Moreover, some treaty proponents point to expansive litigation possibilities. For instance, William C. G. Burns, a professor at the Monterey Institute of International Studies, contends that LOST “may prove to be one of the primary battlegrounds for climate change issues in the future.”
He cites the treaty’s expansive definition of marine pollution, writing that “the potential impacts of rising sea surface temperatures, rising sea levels, and changes in ocean pH as a consequence of rising levels of carbon dioxide in sea water” all could “give rise to actions under the Convention’s marine pollution provisions.” He figures “the specter of litigation” might affect U.S. policy.
Moreover, Annex III, Article 21(2) states that LOST tribunal decisions “shall be enforceable in the territory of each State Party.” Treaty advocates say don’t mind the text, LOST obligations won’t be enforceable in U.S. courts. But in the recently decided Medillin v. Texas, Justice John Paul Stevens contrasted the Vienna Convention—which the Court determined was not self-enforcing—with LOST, which he opined did “incorporate international judgments into international law.”
No wonder LOST supporters discourage full disclosure. Bernard Oxman of the University of Miami acknowledged that the text “is amply endowed with indeterminate principles, mind-numbing cross-references, institutional redundancies, exasperating opacity and inelegant drafting.” Thus, he advocated “restraint in speculating on the meaning of the convention or on possible differences between the Convention and customary law.”
After all, he wrote, “it is essential to measure what we say in terms of its effect on the goal.

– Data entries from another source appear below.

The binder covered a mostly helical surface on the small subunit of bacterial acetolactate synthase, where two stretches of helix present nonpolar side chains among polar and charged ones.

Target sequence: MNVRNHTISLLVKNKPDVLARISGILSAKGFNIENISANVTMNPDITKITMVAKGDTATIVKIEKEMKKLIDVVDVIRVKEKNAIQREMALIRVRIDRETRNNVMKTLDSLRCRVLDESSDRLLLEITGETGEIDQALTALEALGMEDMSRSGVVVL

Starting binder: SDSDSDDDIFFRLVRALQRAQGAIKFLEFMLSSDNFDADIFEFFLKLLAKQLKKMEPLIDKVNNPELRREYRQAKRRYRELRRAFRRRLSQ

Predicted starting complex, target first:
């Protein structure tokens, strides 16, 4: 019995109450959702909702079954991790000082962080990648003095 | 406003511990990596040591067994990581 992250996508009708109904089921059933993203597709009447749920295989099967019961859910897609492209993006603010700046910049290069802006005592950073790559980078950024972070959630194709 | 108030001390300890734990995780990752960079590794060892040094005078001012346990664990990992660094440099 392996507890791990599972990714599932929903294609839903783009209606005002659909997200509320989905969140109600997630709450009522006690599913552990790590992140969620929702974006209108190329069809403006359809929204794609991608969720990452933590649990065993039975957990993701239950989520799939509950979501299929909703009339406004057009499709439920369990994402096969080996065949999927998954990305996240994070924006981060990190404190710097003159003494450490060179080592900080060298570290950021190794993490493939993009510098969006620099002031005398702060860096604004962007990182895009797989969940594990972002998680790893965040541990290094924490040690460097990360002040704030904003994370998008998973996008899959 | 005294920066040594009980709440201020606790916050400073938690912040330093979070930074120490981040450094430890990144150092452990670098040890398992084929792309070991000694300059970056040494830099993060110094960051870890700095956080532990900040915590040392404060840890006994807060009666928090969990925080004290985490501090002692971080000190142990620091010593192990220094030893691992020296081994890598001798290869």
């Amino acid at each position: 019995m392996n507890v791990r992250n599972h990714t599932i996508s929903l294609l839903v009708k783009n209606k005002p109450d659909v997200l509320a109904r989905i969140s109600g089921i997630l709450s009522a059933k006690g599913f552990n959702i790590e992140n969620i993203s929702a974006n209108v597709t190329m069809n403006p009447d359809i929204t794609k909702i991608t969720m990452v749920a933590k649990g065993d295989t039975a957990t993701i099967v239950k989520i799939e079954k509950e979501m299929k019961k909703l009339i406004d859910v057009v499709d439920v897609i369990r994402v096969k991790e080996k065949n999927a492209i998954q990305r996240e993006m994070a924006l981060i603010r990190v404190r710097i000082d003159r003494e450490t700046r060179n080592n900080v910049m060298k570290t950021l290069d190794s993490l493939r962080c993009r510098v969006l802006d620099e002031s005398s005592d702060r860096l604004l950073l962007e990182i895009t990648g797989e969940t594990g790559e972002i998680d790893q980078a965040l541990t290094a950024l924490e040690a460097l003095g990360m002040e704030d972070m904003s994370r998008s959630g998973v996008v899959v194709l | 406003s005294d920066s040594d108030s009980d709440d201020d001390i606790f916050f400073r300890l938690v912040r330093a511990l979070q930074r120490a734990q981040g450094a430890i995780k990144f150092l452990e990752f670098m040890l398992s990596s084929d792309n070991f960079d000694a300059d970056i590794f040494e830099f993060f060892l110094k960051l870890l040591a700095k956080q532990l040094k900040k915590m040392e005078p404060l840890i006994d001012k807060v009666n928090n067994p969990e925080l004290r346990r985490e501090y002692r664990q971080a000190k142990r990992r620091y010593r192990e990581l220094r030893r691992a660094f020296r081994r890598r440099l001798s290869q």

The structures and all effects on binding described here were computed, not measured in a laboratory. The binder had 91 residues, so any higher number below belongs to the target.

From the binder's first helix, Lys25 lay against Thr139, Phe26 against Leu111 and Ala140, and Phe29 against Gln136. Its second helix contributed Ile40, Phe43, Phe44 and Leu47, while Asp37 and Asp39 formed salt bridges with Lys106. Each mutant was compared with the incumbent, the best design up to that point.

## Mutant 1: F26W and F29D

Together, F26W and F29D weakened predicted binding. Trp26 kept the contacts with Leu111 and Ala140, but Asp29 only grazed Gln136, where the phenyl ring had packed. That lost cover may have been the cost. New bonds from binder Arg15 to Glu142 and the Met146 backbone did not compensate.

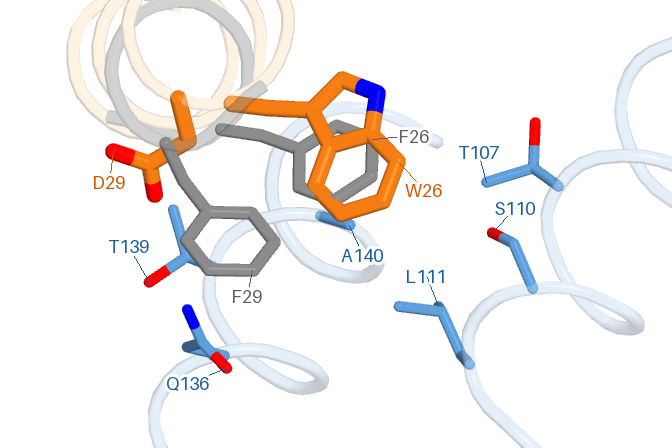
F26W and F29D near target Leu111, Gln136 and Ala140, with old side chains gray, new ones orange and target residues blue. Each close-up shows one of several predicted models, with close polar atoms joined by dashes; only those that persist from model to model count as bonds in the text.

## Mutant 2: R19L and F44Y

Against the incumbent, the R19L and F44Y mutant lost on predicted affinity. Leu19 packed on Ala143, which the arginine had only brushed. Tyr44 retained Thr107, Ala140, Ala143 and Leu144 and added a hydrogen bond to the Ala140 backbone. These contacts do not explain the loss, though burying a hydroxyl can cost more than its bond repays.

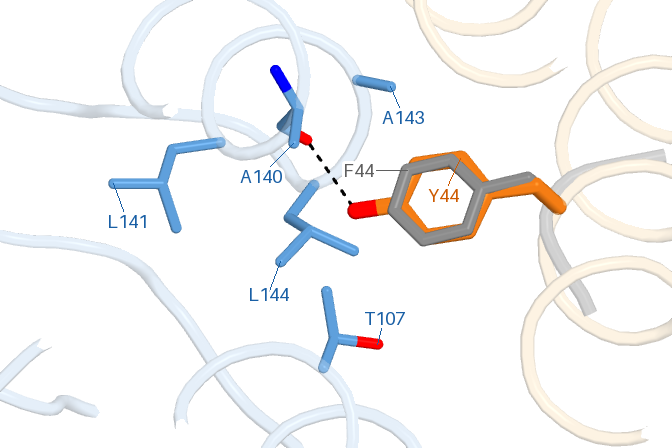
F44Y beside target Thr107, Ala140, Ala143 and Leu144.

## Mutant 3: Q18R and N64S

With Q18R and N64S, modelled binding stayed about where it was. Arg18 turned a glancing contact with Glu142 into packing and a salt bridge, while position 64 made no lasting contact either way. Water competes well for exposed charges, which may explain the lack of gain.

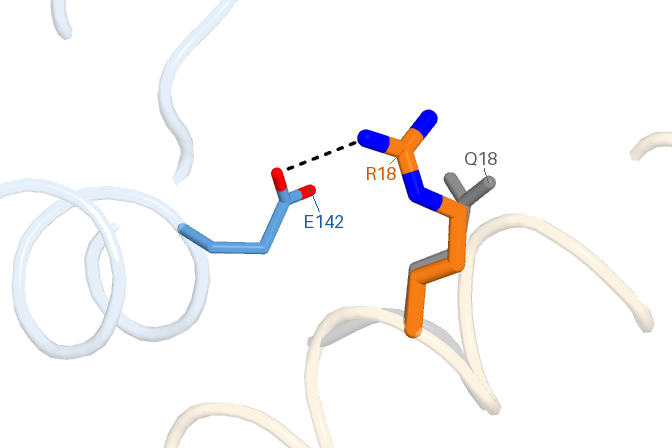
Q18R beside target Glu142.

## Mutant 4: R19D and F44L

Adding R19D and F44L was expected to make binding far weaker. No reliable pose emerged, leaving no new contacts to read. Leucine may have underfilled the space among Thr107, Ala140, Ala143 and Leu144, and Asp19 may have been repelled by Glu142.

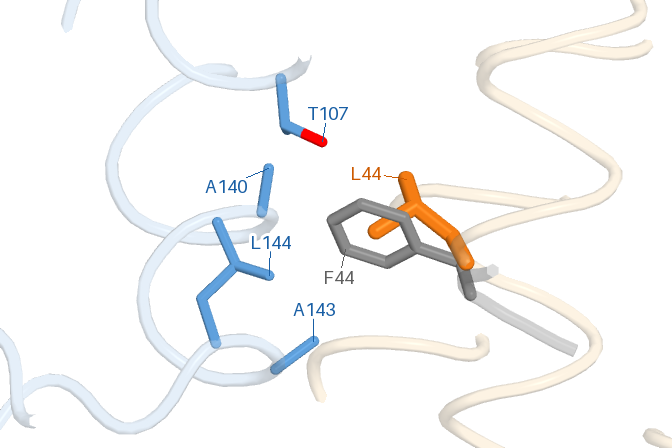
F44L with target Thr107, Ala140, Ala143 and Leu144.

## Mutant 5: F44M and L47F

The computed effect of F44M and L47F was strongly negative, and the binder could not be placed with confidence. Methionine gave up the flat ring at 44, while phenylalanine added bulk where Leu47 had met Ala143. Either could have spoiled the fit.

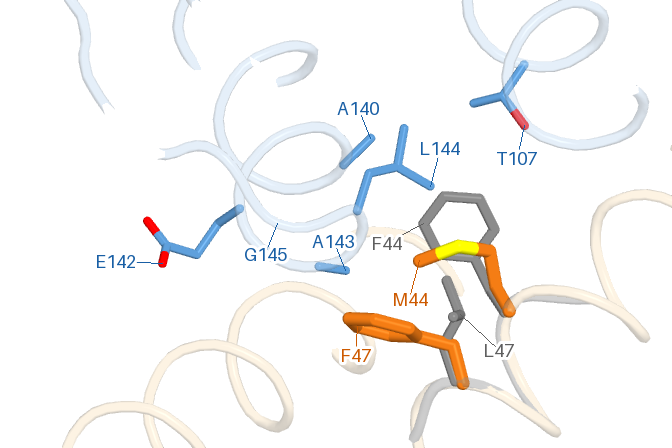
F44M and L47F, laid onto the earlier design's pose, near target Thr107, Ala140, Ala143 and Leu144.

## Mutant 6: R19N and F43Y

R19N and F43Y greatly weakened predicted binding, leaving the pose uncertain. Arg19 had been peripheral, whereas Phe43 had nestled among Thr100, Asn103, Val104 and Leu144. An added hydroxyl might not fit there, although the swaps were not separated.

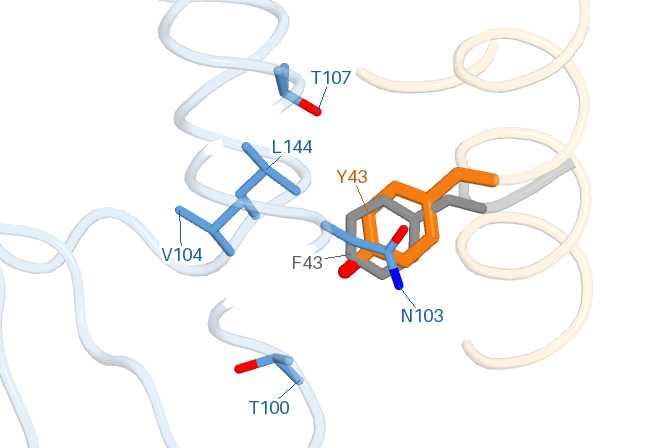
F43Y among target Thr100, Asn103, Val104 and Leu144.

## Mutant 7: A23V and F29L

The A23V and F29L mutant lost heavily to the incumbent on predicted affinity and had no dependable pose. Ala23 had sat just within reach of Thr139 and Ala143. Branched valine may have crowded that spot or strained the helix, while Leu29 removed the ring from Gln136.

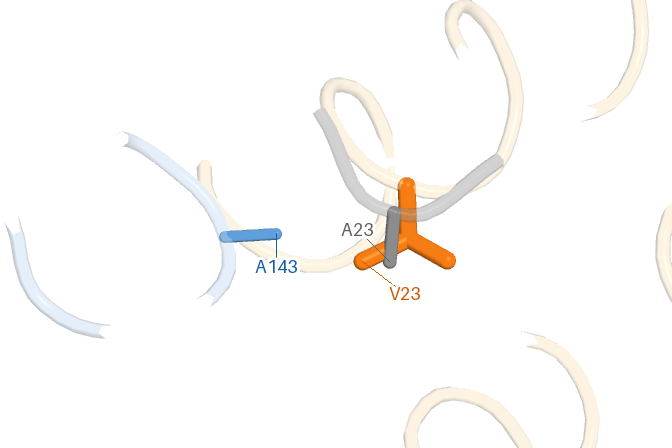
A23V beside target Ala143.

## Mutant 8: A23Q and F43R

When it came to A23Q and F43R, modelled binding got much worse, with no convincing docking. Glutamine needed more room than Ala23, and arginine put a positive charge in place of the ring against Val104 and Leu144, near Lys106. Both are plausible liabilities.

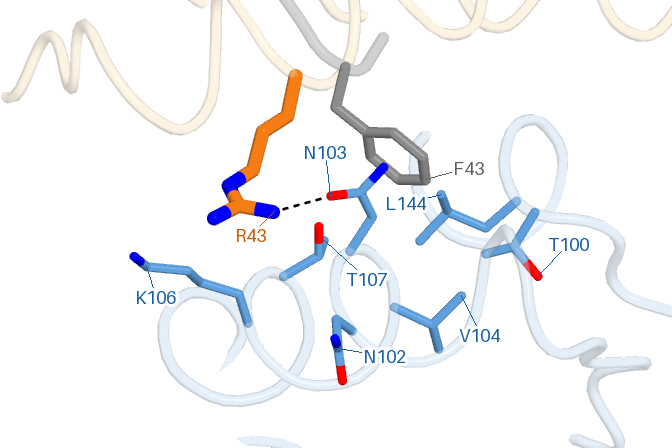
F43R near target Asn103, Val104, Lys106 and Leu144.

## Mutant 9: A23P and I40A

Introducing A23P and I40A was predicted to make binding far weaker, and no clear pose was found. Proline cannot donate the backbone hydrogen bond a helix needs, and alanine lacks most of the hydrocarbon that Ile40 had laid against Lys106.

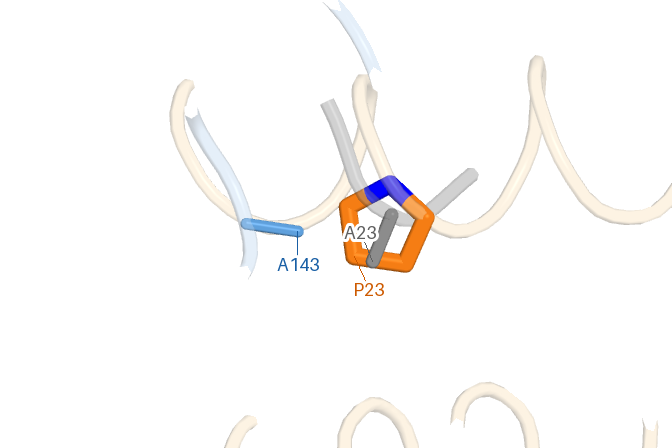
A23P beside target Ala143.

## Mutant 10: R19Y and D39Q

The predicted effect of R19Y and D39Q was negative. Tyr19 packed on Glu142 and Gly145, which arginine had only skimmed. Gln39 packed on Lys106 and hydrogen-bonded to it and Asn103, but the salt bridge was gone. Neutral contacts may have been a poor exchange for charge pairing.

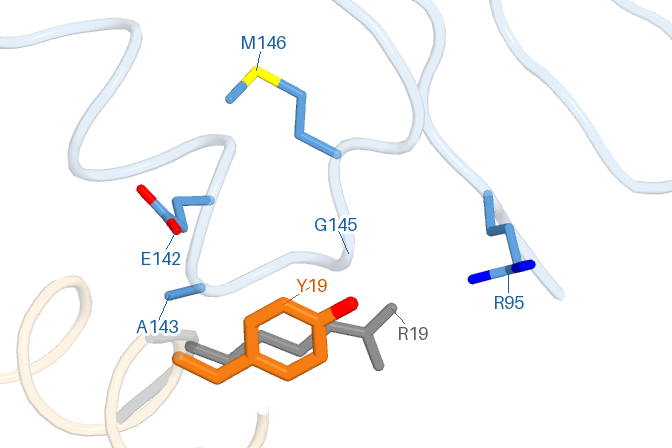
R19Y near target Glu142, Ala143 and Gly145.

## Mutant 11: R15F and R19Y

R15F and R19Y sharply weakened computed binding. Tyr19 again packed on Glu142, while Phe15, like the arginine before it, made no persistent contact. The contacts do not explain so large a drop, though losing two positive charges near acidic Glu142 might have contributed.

Experienced international lawyers know where many of the sensitive nerve endings of governments are. Where possible, they should try to avoid irritating them.”
One “sensitive nerve ending” is LOST’s authority over land-based pollution. Article 207 of the treaty mandates: “States shall adopt laws and regulations to prevent, reduce and control pollution of the marine environment from land-based sources.” States also “shall take other measures as may be necessary to prevent, reduce and control such pollution.”
Treaty advocates claim that this provision is merely hortatory. Yet Lawrence Kogan of the Institute for Trade, Standards, and Sustainable Development warns that several provisions create a potential cause of action and could “be used to commence litigation against the U.S.” LOST already has generated a suit by Ireland against Great Britain over domestic-source pollution.
Again, LOST supporters say don’t worry, but it is not clear they are being straight with us. The World Wildlife Federation and Don Kraus of Citizens for Global Solutions have been telling environmentalists that LOST could stop Russians from polluting the Arctic. How can LOST bind Russia but not America? One advocate recently sent an email—which ended up in my hands—worrying about the consequent difficulty in allaying “conservative fears” of LOST being “some kind of green Trojan Horse.”
A Trojan Horse, green or otherwise, is a good description of LOST. The United Nations has proclaimed that LOST is not “a static instrument, but rather a dynamic and evolving body of law that must be vigorously safeguarded and its implementation aggressively advanced.” Where might that “dynamic and evolving body of law” end up? The U.S. Senate must answer that question before it considers ratifying LOST.